Richer Efficiency/Security Trade-offs in 2PC.

Publication
Mar 1, 2015
Abstract

The dual-execution protocol of Mohassel and Franklin (PKC 2006) is a highly efficient (each party garbling only one circuit) 2PC protocol that achieves malicious security apart from leaking an  arbitrary, adversarially-chosen predicate about the honest party's input. We present two practical and orthogonal approaches to improve the security of the dual-execution technique. First, we show how to greatly restrict the predicate that an adversary can learn in the protocol, to a natural notion of ``only computation leaks''-style leakage.
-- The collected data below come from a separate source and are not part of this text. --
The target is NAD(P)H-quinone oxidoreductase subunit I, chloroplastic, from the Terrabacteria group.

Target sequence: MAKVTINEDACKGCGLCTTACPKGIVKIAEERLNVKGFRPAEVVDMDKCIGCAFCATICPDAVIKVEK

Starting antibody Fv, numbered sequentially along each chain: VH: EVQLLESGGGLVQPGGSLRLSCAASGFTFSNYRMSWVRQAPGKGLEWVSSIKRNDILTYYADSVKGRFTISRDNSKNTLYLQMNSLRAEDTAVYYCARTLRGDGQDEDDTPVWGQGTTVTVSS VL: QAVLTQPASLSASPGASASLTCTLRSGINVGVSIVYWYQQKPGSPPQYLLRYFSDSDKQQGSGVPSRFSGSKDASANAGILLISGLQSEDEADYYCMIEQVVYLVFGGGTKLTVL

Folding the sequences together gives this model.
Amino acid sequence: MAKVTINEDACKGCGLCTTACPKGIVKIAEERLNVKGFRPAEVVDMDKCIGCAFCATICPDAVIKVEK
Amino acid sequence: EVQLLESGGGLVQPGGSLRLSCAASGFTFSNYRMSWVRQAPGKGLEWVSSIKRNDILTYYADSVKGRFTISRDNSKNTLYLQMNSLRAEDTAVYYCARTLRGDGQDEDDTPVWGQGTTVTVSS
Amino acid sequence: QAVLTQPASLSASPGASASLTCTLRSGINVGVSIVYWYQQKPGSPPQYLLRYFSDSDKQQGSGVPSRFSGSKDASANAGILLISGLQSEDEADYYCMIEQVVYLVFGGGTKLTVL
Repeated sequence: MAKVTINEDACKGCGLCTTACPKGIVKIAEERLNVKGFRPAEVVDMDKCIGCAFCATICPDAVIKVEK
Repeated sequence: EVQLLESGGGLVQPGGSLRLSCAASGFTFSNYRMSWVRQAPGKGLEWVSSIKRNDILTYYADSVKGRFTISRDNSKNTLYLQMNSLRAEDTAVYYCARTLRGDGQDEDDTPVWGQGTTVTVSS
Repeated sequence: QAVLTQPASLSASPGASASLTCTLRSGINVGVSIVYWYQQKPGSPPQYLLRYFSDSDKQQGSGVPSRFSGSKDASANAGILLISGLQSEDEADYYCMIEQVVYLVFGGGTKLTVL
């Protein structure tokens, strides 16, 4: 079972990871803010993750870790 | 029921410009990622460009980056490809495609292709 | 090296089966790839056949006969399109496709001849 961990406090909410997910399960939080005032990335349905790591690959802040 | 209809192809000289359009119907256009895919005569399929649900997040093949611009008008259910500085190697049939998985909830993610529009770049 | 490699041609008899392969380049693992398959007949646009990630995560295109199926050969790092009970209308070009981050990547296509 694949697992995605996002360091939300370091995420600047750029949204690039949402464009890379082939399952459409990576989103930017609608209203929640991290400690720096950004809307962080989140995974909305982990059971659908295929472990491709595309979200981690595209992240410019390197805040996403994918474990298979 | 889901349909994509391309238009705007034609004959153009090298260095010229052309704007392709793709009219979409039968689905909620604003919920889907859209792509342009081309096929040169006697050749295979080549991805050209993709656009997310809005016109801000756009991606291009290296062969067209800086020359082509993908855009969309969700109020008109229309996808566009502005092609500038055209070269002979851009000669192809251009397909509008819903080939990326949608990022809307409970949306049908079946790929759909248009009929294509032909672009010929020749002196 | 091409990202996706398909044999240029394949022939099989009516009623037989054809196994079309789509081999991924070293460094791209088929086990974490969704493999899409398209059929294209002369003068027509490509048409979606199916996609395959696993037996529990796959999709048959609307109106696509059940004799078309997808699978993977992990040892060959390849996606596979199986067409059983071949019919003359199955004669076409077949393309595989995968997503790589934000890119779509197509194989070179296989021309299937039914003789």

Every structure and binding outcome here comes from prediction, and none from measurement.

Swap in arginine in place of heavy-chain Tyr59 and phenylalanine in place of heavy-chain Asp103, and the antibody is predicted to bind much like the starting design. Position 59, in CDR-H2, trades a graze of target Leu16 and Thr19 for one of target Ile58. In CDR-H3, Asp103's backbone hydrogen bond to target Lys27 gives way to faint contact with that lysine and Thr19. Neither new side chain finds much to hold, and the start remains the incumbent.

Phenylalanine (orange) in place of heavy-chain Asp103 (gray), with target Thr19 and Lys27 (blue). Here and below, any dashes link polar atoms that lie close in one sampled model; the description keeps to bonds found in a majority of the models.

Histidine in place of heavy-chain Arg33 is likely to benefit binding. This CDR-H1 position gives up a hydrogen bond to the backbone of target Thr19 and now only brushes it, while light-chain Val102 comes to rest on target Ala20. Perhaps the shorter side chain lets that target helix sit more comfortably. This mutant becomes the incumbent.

Along the way, we identify a natural security property of garbled circuits called  property-enforcing that may be of independent interest. Second, we address a complementary direction of reducing the probability that the leakage occurs. We propose a new dual-execution protocol --- with a very light cheating-detection phase and each party garbling s+1 circuits --- in which a cheating party learns a bit with probability only 2^{-s}. Our concrete measurements show approximately 35% reduction in communication for the AES circuit, compared to the best combination of state of the art techniques for achieving the same security notion. Combining the two results, we achieve a rich continuum of practical trade-offs between efficiency  and security, connecting the covert, dual-execution and full-malicious guarantees.